Tracy Morgan is the God all New York loudmouths deserve on Jimmy Kimmel Live

Tracy Morgan is the God all New York loudmouths deserve on Jimmy Kimmel Live
Tracy Morgan is God Screenshot:

For Brooklyn native Jimmy Kimmel, coming home for a week of shows has brought the refreshing hot blast of New Yorkers’ particular brand of abusive hospitality along with a parade of New York-based guests. Calling New York essentially “the original Twitter,” in that “people feel comfortable yelling at each other on the street,” Kimmel cut to one recent viral example of same, showing the heavily-memed clip of that blaring, abusive little motormouth who decided to rail against all women at a local bagel establishment just because they inexplicably don’t want to date a bullying, self-aggrandizing little creep whose hobby is apparently filming himself making other New Yorkers’ days miserable via hectoring, sometimes racist rants.

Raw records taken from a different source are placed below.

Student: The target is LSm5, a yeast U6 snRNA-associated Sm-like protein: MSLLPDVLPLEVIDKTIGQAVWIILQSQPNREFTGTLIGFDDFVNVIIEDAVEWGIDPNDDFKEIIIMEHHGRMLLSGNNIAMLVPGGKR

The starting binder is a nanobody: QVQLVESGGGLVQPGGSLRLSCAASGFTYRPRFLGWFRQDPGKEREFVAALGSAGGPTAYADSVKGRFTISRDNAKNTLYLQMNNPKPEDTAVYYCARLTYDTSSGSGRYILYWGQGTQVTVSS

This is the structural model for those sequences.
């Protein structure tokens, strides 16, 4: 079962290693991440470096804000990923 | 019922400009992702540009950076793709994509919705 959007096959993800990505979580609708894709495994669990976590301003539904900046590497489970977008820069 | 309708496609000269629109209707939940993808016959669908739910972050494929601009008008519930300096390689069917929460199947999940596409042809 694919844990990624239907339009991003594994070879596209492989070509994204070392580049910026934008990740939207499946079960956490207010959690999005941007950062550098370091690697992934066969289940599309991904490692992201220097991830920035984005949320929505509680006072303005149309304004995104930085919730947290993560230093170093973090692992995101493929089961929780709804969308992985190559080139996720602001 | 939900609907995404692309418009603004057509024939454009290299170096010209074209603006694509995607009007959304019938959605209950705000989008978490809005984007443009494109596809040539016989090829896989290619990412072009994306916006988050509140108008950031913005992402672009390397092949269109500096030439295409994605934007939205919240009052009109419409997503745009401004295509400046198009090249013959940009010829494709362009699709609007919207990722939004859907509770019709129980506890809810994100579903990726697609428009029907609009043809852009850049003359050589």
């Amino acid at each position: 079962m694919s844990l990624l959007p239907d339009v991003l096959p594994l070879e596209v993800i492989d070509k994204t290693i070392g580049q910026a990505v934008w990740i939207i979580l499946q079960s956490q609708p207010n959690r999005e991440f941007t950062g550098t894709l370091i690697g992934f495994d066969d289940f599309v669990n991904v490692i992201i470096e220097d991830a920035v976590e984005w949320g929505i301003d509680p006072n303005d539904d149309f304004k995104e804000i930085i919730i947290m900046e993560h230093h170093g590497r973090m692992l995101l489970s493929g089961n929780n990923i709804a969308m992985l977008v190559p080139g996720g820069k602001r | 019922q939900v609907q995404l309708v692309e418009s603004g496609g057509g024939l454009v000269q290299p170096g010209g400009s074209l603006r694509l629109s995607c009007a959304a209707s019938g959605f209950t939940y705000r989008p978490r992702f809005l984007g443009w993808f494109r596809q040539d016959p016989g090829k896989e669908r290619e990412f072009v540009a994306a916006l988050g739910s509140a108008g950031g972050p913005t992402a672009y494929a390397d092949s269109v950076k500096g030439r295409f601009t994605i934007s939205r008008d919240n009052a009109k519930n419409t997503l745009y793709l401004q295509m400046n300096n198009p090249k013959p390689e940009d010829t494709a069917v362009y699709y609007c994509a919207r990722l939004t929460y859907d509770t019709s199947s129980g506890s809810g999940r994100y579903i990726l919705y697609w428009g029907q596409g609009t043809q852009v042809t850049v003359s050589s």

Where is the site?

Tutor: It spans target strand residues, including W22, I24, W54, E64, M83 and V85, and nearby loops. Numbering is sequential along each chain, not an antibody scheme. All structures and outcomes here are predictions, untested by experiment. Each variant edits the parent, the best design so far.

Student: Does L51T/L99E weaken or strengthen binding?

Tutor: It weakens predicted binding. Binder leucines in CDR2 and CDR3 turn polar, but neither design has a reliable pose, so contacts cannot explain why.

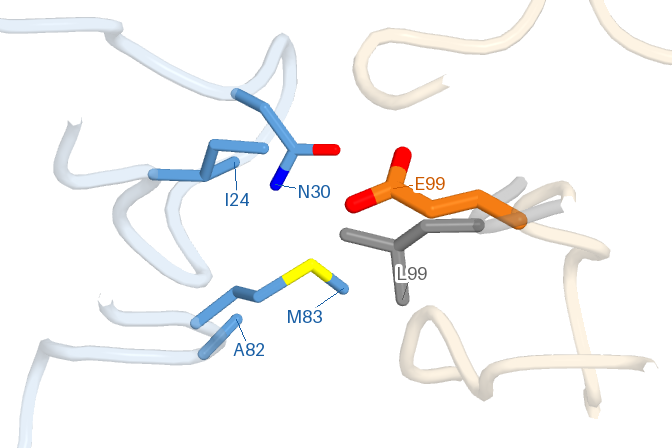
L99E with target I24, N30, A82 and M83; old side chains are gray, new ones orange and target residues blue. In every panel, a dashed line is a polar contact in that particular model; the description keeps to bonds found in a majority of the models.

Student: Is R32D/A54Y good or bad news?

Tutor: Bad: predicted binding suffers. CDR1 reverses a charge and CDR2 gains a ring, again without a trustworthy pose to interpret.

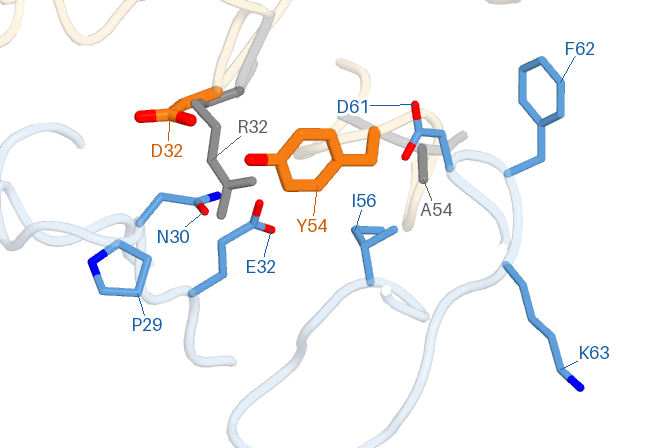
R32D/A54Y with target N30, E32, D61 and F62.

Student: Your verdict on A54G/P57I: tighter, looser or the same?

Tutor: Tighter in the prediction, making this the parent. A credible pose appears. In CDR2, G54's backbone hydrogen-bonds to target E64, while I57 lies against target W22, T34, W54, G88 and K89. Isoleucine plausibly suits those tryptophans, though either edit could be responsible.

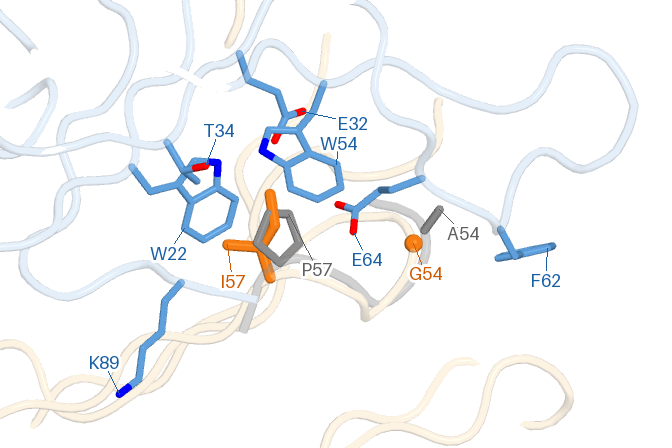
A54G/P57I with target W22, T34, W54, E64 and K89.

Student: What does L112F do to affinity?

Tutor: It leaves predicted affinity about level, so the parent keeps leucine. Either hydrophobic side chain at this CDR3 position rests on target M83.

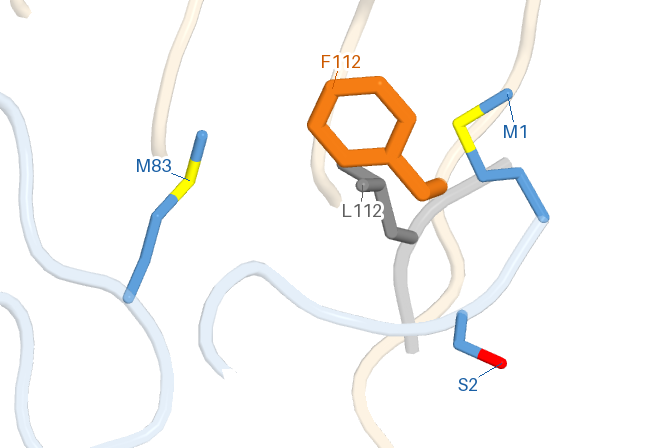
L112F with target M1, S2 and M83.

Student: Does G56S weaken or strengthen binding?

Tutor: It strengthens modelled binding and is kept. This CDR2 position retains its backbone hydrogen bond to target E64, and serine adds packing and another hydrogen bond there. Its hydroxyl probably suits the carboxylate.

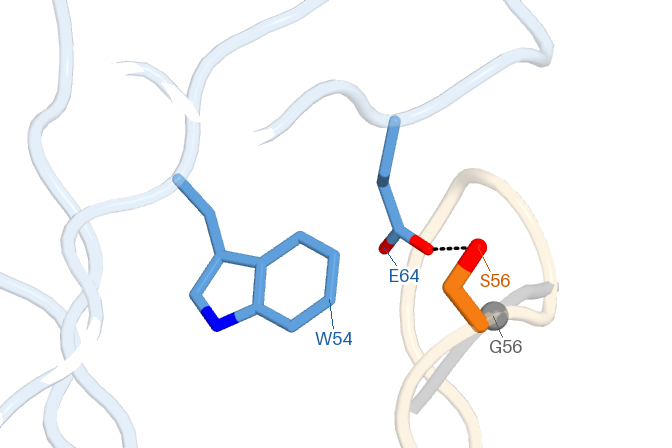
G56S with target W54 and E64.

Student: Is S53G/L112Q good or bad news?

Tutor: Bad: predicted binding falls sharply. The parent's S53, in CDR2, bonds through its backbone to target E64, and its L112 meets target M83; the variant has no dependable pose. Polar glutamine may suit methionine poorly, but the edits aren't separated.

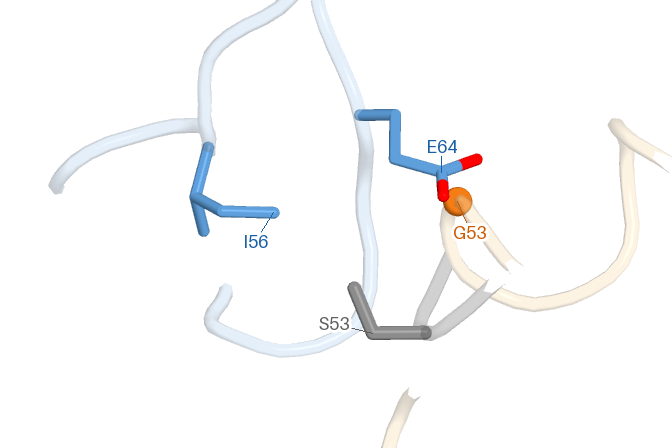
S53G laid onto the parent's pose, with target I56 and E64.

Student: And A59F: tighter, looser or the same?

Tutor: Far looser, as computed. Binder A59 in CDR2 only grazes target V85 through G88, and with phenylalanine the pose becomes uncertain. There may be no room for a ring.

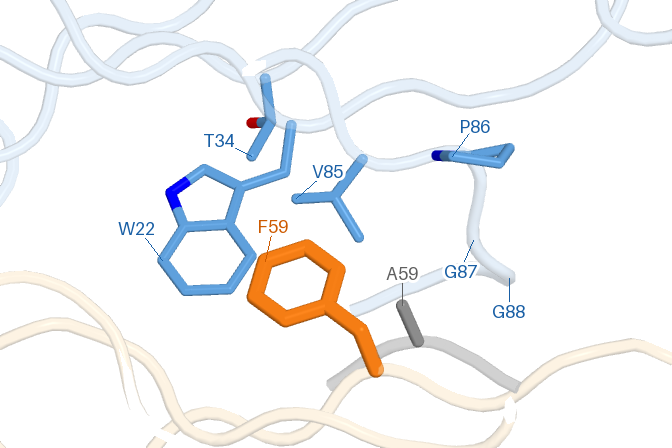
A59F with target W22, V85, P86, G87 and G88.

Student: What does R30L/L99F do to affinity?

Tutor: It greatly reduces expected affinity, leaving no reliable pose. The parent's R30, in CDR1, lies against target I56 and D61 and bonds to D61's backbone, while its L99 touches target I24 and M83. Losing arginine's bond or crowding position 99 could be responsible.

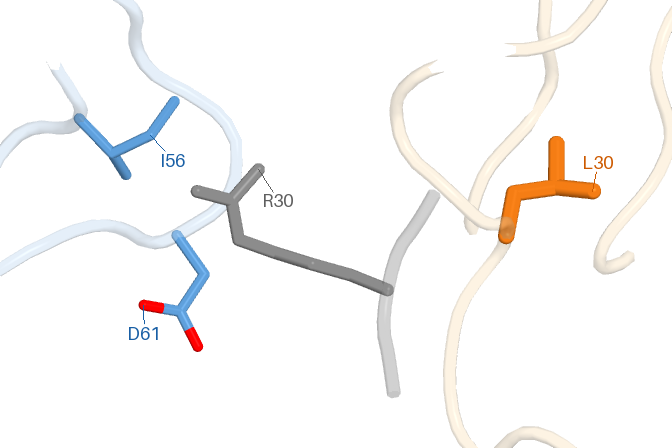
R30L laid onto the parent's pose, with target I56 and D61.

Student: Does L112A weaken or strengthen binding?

One might ask why Kimmel then spent some 11 minutes, several on-location spots (including a testimonial from Sugar Ray Leonard, for some reason), one photoshopped poster for a fake Broadway musical about said embodiment of entitled white male inadequacy, multiple costume changes, and, finally, a lavishly expensive-looking full-on musical number about that time a jerk got his ass beat in a bagel store. Well, blowing up insignificant viral nonsense for outsized comedy bits is sort of a late-night staple, for one thing. For another, maybe longtime Broadway musical star Jason Alexander had some free time and/or some leftover George Costanza impotent rage to let out. And at least some of New York’s always-scrambling musical theater actors got to put “played singing, dancing bagel” and “stilt-walking” on their résumés.

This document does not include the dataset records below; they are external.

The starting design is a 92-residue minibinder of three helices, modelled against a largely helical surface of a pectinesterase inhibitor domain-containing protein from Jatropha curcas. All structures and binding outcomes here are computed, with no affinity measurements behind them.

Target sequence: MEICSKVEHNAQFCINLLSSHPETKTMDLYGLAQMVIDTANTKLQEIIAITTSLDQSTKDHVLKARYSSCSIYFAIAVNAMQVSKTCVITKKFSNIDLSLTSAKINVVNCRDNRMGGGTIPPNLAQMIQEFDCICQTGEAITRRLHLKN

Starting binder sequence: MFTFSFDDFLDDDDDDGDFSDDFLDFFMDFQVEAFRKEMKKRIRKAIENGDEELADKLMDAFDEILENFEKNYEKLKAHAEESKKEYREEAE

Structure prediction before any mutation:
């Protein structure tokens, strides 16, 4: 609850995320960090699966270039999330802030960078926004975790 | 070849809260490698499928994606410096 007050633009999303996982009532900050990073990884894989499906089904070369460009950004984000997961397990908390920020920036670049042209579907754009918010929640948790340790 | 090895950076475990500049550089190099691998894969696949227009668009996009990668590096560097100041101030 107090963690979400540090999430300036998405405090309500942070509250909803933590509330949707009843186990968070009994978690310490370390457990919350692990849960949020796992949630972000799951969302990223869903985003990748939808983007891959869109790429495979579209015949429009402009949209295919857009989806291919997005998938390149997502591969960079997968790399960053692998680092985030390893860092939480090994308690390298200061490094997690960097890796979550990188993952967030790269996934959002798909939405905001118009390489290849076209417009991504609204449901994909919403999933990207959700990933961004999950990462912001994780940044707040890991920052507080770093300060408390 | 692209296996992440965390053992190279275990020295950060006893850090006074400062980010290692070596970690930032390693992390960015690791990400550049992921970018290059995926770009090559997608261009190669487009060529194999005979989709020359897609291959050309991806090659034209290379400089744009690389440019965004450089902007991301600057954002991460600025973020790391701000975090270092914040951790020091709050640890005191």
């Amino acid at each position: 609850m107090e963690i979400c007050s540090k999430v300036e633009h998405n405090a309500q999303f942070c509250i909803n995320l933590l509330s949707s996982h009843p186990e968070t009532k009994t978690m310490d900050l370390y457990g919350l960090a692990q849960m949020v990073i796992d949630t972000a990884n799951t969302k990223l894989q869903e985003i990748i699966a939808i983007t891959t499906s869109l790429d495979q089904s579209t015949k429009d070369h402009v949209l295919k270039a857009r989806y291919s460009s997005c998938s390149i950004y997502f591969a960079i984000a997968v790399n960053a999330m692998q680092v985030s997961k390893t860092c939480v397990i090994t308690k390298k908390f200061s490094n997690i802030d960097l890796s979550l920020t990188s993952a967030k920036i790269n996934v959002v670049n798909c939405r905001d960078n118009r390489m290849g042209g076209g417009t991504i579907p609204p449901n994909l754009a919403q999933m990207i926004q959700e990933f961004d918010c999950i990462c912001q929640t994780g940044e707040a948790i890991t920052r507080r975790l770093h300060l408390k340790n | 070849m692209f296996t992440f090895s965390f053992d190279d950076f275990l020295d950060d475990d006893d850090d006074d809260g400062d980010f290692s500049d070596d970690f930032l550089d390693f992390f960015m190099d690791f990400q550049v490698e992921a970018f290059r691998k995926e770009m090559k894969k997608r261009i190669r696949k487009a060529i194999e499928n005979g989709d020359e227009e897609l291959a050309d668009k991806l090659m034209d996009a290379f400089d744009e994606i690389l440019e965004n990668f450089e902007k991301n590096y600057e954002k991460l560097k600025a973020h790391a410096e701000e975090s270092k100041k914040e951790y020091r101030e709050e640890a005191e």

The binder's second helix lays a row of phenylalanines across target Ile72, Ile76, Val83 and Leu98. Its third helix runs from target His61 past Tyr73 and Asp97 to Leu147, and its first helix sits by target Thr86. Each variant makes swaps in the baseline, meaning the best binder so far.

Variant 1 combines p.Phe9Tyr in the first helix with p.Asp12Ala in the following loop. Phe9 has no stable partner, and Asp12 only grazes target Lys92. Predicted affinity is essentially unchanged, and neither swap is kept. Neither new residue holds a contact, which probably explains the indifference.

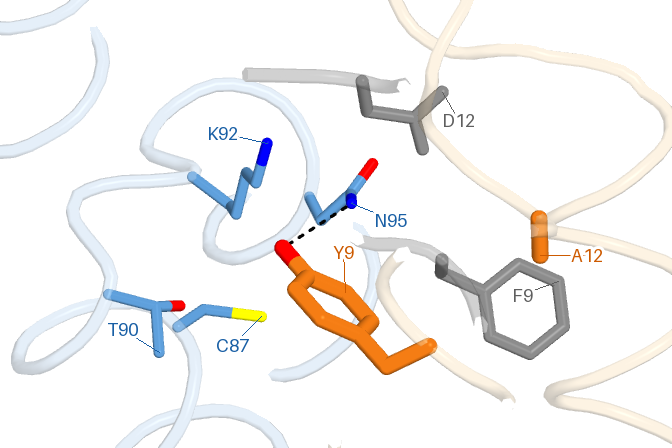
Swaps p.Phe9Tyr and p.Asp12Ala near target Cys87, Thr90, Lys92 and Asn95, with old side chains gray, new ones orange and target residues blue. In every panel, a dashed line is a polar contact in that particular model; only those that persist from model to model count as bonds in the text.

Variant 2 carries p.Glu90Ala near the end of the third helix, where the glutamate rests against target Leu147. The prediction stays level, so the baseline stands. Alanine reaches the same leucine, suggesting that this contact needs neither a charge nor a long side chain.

But no oversized piece of Brooklyn lunacy would be complete without Kimmel’s pal Tracy Morgan, who, upon Alexander’s runty loudmouth’s self-pitying cry of exhibitionist despair over his short stature, appeared on high in the Brooklyn Academy Of Music rafters—as God. (It makes a certain amount of sense, considering the state of things.) Sprinkling confetti and sporting the requisite glorious silver wig, Morgan’s disdainful deity granted Alexander’s jackass his greatest wish (via a nifty pair of hydraulic stage pants) although not before echoing the thoughts of everyone everywhere by belowing, “Quit your bitching, Pee Wee. I can’t take your bagel bullshit any more.”